Algunos saltan, otros lanzan su lista falaz de esperanzas... y todos miran fascinados hacia el fuego acogedor, deseando creerlo purificador y portador de esa inalcanzable segunda oportunidad.
Pero la pira, impávida e imparcial, se limita a consumir desvanes y despojos de vida que se evaporan en gris ante sus miradas extraviadas.
Y por unos breves instantes todos están de "cuerpo presente" y en total ausencia...
Camina cuesta abajo sin prisa, por una calle estrecha y luminosa de un barrio residencial muy característico, lejos del centro. En ese semi silencio típico de los lugares tranquilos. La ciudad vertical cede ahí el paso a chalets y a alguna que otra casona señorial. Una brisa suave mezcla aromas de jazmín, salitre y hierba recién cortada.
Escucha sus propios pasos sobre la acera, salpicada de las buganvilias que el calor incipiente ya desnuda. En esa calle solitaria se respira una paz llena de vida, mucho más que en cualquiera de las grandes Avenidas llenas de gente y de comercios de lujo.
Poco a poco, se abren paso los ruidos cotidianos de la ciudad despertándose de la siesta. El sonido peculiar de la persiana del Kiosco cobrando vida de nuevo, los pasos de una madre apresurada de camino al colegio, algún coche... El rumor amortiguado y lejano del tráfico en una arteria cercana... El timbre de la bicicleta de los chavales la distrae un momento, pero la esquina engulle rápidamente su bullicio y el silencio la envuelve de nuevo.
Alza la vista hacia un cielo sin nubes, como un espejo de un azul rabioso.

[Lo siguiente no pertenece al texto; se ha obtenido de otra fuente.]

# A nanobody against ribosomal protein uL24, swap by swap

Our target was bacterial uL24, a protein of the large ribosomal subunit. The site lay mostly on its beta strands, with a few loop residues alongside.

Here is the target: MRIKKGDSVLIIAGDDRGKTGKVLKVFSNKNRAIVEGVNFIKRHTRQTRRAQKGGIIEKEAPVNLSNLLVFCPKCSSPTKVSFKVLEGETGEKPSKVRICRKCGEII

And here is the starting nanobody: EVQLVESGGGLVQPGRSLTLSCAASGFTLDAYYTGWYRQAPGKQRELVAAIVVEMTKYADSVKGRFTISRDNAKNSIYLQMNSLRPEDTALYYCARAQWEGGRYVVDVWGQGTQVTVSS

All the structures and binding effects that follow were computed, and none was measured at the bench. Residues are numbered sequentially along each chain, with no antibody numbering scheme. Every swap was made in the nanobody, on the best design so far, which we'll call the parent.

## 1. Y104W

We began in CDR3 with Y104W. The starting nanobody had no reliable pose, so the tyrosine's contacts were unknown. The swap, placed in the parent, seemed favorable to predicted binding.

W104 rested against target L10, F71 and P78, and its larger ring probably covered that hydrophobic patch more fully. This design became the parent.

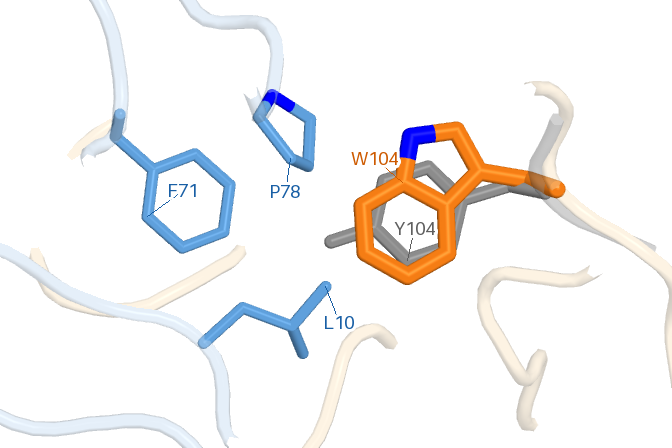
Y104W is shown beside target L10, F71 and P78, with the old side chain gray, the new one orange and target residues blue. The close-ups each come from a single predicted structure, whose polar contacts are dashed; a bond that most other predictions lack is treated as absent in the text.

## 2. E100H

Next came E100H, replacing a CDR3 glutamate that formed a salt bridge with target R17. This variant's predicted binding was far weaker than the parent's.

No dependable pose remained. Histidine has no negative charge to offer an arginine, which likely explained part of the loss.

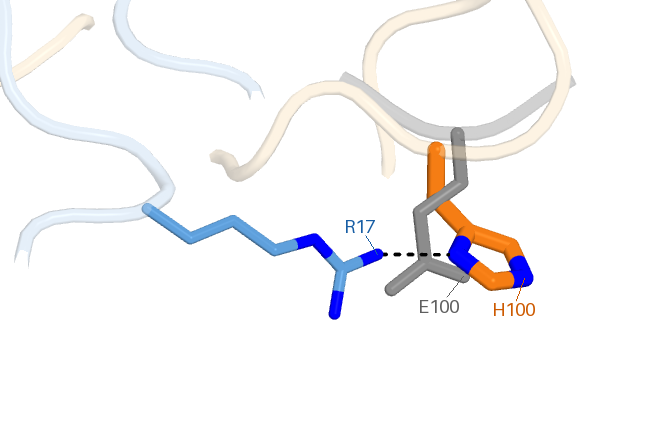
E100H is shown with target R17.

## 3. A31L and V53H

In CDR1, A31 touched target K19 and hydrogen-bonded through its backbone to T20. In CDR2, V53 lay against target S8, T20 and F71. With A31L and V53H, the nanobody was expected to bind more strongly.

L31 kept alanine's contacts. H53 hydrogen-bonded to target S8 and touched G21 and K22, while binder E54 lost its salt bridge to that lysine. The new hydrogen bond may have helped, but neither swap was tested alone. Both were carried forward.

Al bajarla, por encima de las tapias de los jardines, distingue las copas de lo árboles verdes y espesas. Ahítos los oídos de música firmada por el coro de gorriones y golondrinas de un verano en ciernes. Un gato callejero y curtido en mil batallas, la observa inquieto desde la ventana de una torre abandonada e invadida por la maleza.
La vida la rodea con su pálpito, mientras respira serena pero a pleno pulmón. Es agradable sentir como le mece el ánimo y el flequillo esa brisa templada, casi caliente, de ese final de primavera. Deja que se apropie de cada rincón de su piel y le entrega hasta el cerebro... el Nirvana debe de ser algo parecido.

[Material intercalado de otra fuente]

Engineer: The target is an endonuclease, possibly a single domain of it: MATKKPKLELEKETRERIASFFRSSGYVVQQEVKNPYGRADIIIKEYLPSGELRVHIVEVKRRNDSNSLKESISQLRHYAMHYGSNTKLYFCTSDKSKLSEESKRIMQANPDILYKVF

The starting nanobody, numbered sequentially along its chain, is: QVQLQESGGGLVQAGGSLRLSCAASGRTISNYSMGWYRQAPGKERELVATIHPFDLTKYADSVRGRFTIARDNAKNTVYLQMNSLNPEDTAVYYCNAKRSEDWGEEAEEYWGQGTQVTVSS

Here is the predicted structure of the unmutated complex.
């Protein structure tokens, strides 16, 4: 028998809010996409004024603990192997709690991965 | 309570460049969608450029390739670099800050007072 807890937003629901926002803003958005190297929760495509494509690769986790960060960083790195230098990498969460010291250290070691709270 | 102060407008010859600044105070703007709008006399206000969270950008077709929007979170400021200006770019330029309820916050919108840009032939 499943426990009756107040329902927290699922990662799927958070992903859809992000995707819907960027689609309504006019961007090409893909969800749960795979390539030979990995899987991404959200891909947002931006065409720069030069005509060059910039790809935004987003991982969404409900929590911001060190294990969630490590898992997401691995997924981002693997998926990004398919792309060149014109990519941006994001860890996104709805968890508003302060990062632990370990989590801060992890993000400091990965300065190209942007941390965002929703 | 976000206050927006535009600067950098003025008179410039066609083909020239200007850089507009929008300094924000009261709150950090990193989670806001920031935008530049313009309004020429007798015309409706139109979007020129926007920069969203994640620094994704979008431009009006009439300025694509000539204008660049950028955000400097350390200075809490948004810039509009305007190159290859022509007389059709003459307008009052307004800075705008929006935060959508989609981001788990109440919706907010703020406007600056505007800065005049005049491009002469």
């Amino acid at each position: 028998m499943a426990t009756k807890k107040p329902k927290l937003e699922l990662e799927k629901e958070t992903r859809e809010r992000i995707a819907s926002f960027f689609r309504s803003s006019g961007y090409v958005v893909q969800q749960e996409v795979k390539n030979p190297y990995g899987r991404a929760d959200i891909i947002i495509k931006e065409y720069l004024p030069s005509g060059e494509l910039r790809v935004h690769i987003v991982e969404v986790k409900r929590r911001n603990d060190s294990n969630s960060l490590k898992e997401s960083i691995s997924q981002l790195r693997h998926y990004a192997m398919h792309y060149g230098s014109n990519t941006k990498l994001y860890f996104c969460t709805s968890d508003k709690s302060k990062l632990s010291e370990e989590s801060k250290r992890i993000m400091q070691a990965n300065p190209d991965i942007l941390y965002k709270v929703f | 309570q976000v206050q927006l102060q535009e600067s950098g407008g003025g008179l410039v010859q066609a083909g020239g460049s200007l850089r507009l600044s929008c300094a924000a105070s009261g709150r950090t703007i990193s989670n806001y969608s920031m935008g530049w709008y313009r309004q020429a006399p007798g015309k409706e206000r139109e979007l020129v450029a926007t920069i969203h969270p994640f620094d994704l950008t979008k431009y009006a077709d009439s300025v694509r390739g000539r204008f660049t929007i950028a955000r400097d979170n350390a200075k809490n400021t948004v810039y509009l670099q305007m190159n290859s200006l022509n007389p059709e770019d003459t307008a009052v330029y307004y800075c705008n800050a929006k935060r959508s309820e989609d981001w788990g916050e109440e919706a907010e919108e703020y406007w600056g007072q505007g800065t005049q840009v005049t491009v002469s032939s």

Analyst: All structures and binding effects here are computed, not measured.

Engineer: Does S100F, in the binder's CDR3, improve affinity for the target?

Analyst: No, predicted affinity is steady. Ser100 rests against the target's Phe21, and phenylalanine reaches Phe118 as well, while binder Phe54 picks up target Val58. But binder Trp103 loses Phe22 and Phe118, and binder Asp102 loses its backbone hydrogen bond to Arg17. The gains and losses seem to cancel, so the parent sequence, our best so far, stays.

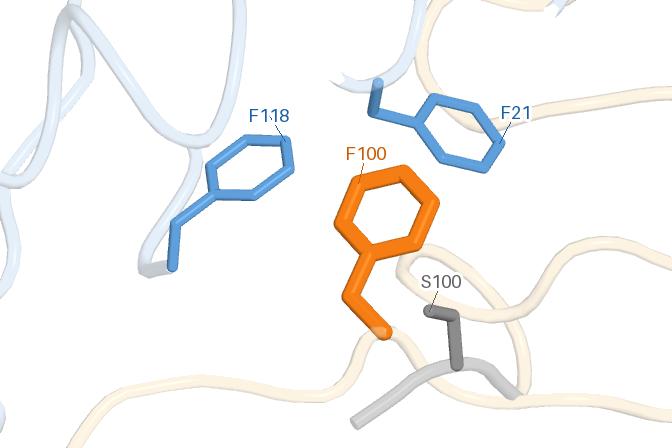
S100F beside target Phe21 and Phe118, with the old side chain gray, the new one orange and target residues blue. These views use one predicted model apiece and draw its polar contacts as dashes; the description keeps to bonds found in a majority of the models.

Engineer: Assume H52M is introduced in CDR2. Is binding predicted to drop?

A punto de abandonar la adolescencia, es una de esas primeras veces en que sin explicación racional alguna, presagia que comienza a controlar su vida. Esa sensación la hace sentirse especialmente bien dentro de su piel. Casi una hazaña a esa edad.

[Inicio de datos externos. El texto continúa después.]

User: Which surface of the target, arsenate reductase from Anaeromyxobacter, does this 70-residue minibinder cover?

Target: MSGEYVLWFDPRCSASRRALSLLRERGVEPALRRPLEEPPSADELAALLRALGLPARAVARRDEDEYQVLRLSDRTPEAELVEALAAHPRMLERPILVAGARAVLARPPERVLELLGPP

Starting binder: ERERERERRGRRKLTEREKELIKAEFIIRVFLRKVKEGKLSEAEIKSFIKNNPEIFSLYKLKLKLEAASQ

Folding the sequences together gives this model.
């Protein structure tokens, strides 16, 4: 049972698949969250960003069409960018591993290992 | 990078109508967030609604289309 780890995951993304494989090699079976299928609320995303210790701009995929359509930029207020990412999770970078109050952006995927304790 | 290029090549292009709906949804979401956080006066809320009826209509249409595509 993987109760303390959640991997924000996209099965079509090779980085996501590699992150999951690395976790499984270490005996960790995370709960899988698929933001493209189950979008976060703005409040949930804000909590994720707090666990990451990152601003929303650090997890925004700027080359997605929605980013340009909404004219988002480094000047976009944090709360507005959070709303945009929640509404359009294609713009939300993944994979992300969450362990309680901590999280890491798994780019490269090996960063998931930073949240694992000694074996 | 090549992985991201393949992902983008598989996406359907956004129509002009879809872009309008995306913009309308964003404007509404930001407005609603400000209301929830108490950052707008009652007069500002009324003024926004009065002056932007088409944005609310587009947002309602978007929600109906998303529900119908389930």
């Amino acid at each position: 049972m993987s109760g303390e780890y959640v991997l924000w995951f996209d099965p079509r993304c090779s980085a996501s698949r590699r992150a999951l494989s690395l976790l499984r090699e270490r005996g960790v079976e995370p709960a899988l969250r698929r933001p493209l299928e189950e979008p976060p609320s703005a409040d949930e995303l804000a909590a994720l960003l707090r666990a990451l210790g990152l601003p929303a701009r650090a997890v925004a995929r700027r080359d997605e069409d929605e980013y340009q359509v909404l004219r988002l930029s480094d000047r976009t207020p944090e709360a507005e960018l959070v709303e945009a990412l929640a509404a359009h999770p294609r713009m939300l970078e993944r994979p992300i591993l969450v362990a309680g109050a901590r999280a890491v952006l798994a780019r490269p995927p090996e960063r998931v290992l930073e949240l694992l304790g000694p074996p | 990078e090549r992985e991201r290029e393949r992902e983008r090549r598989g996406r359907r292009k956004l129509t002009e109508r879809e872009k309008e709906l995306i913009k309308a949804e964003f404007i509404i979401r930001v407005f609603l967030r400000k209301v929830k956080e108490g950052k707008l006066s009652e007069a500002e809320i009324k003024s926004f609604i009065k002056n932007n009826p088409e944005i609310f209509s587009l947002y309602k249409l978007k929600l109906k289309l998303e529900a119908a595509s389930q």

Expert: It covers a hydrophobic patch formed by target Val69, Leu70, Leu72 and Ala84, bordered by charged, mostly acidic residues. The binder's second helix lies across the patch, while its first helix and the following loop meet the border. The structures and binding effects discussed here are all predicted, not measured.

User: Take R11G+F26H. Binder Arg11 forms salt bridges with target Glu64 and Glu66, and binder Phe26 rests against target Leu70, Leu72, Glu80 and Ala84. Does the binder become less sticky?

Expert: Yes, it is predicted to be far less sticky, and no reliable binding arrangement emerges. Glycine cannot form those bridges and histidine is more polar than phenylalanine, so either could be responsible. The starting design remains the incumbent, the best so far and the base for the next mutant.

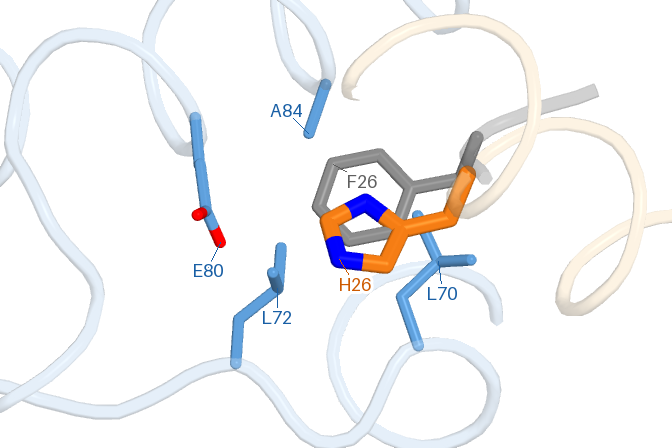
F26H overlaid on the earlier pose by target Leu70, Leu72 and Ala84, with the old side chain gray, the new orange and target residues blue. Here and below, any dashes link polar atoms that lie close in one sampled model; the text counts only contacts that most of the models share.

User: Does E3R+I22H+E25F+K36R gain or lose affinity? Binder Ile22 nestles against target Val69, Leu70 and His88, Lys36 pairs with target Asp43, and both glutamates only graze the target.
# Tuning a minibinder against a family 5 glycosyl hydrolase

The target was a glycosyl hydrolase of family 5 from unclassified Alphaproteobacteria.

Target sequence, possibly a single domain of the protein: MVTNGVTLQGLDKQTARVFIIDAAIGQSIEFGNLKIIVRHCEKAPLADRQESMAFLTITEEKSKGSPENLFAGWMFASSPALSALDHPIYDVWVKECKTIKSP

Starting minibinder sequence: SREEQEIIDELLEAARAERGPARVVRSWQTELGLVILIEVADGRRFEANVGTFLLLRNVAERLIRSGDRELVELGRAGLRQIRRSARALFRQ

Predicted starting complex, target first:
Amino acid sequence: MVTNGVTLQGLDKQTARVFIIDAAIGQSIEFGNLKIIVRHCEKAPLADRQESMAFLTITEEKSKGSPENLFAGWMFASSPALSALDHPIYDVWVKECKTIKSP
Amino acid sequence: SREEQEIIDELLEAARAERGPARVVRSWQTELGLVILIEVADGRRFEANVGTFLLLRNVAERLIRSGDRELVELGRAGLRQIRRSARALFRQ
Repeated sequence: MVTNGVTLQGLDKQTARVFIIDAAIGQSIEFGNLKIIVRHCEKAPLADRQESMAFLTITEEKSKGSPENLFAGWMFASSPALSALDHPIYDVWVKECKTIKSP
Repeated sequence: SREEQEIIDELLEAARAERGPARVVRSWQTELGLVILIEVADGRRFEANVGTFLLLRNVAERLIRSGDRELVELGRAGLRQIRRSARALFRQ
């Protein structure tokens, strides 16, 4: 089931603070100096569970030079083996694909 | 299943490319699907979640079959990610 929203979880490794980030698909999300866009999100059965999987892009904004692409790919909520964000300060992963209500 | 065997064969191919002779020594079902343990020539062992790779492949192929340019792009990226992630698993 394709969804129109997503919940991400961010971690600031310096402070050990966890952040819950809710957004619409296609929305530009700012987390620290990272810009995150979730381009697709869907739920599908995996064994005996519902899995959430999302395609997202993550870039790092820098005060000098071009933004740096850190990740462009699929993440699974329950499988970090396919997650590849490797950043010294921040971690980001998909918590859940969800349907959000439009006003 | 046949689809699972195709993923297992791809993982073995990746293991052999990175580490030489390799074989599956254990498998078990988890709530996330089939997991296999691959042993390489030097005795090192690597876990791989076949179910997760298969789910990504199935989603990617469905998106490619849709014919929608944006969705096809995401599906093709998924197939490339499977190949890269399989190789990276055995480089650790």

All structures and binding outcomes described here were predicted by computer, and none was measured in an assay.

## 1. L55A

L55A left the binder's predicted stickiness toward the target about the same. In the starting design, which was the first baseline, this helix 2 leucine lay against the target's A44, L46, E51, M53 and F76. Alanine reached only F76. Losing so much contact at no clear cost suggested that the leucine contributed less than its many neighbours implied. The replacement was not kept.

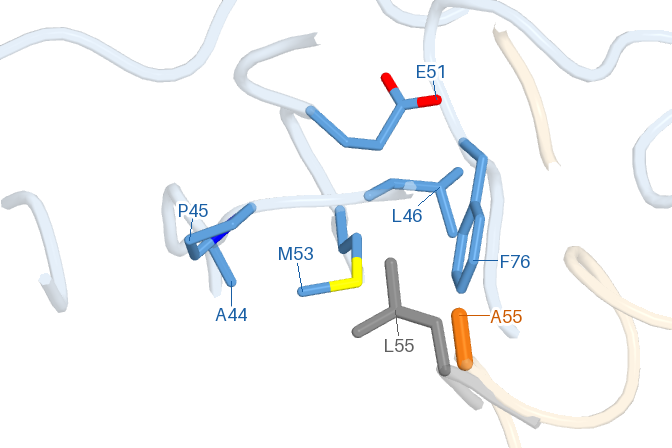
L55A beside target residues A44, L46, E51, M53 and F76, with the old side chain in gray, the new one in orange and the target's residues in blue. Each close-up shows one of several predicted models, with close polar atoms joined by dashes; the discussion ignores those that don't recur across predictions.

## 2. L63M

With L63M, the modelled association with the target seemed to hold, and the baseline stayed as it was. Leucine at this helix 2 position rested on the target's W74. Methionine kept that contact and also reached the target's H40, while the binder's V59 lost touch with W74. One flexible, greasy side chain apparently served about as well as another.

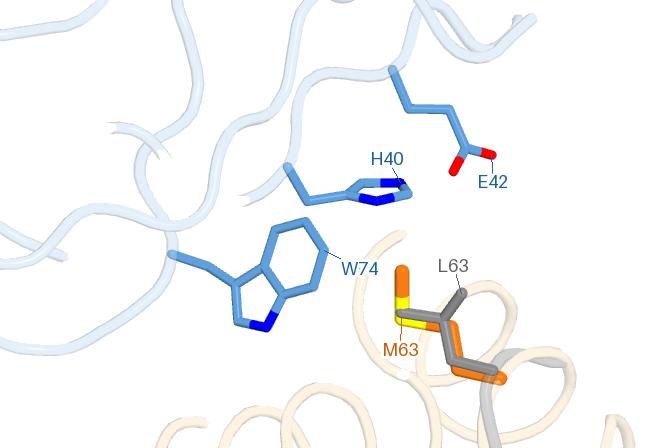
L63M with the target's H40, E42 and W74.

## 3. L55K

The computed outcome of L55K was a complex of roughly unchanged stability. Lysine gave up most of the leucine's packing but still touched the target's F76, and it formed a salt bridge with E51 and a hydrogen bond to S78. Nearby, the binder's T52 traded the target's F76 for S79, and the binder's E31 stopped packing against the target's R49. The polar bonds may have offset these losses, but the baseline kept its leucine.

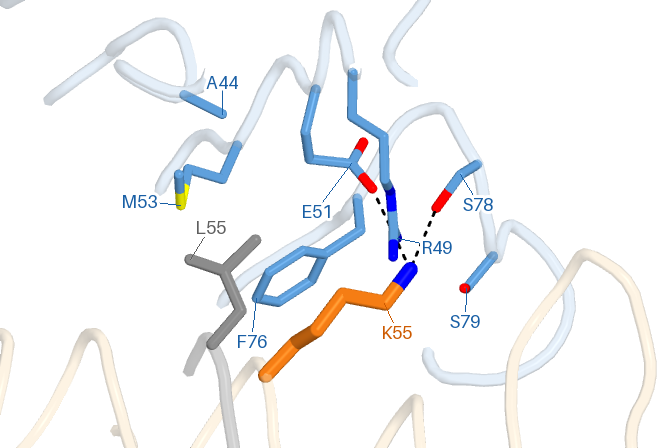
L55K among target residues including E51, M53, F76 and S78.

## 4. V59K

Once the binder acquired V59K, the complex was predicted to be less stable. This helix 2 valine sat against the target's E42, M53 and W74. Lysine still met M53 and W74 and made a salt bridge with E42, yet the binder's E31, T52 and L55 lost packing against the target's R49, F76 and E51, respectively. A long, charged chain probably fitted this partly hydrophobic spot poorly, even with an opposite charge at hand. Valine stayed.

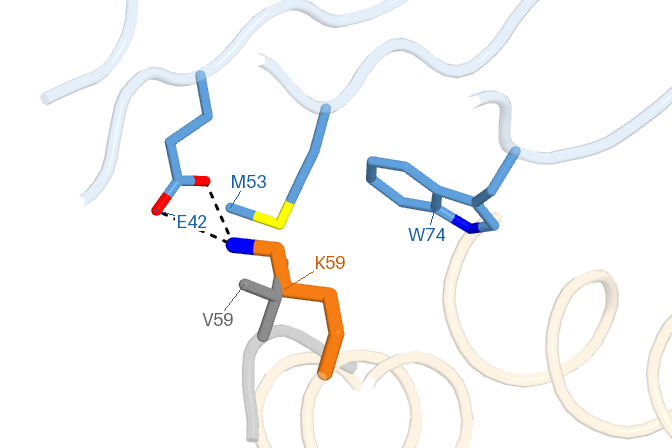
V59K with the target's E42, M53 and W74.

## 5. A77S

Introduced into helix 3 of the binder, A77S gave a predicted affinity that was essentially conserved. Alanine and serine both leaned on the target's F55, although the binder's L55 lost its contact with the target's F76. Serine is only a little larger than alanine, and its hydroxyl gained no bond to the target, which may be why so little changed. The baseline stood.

El mundo, tal como lo percibe en esos momentos, le parece un bocado fácil de digerir. Piensa que quizás hoy sucederá algo especial, aunque no sea así. No hay nada de particular en su vida, como en la mayoría de las vidas. Pero aún no lo sabe, ni le importa. Lo que quiere, es retener el bienestar profundo de esos instantes en su memoria a lo largo de los años. Ahora, con la perspectiva del paso del tiempo, da por supuesto, que aparte de la benévola meteorología y la belleza exquisita del lugar, sólo se trató de un ataque de hormonas adolescentes en plena primavera.